After finding the line with "Met74→Tyr, old binder" in the entries below, retype exactly each line from there through the line with "## Step 3: Met77→Val", including that final line.
------------------------------
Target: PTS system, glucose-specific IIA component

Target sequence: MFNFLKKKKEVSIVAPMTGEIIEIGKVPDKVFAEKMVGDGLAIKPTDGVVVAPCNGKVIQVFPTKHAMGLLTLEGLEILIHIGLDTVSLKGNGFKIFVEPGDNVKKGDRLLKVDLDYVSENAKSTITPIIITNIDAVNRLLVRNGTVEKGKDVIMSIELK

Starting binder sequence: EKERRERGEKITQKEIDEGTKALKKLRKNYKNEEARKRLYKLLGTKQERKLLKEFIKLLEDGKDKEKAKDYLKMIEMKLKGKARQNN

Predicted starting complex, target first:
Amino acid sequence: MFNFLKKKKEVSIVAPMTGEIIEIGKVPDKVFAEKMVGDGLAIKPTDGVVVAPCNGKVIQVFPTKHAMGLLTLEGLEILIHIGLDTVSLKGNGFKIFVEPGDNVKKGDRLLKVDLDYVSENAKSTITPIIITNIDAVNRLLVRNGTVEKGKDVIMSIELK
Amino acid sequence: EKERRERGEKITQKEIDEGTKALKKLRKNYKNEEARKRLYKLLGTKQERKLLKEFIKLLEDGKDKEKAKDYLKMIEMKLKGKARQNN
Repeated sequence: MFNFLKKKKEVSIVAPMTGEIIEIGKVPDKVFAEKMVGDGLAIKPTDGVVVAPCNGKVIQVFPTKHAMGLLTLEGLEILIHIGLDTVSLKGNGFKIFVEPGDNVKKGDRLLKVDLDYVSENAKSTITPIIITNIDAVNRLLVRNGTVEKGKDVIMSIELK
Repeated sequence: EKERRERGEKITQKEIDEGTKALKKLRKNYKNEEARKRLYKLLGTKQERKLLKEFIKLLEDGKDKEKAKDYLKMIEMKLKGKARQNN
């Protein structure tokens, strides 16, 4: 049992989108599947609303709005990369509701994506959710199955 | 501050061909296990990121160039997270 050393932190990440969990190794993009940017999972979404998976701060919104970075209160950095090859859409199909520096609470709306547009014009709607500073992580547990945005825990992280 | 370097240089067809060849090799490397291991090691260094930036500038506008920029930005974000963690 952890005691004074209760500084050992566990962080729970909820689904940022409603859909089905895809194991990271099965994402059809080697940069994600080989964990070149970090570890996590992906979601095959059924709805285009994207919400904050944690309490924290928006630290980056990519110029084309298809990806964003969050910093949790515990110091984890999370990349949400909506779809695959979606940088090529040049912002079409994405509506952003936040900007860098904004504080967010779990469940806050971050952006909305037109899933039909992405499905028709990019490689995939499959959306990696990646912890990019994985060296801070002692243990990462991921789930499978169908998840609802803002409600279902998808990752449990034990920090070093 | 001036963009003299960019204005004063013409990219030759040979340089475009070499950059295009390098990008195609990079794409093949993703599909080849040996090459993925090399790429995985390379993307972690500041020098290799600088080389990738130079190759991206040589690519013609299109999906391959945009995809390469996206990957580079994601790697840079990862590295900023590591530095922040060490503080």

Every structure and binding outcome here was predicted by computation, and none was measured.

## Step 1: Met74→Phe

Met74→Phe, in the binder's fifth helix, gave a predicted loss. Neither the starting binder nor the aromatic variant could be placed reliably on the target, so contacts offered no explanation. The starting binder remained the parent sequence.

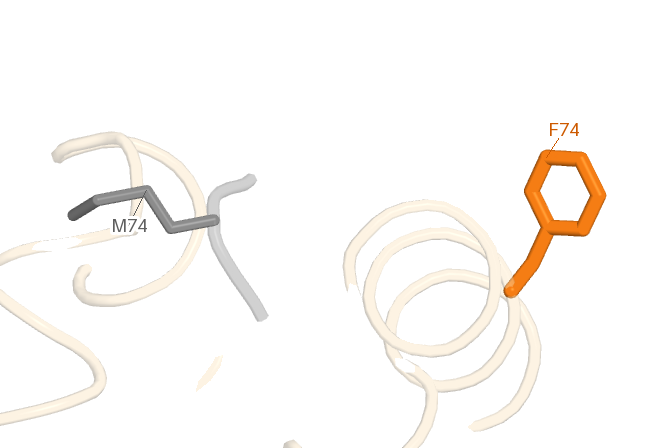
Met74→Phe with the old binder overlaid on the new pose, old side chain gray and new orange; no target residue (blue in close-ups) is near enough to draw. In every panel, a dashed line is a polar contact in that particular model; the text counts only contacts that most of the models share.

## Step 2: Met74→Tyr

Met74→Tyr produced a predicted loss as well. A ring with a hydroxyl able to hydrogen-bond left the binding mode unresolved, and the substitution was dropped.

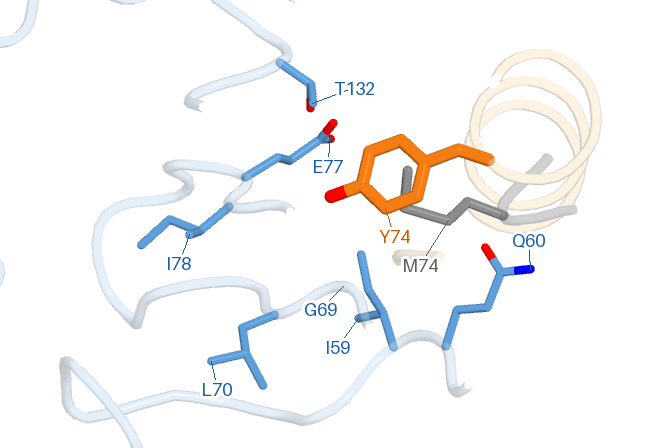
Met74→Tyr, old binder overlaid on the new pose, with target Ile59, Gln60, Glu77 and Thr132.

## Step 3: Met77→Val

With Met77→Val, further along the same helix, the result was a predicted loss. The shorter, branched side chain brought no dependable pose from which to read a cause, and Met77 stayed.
------------------------------
Problem solution —
Met74→Tyr, old binder overlaid on the new pose, with target Ile59, Gln60, Glu77 and Thr132.

## Step 3: Met77→Val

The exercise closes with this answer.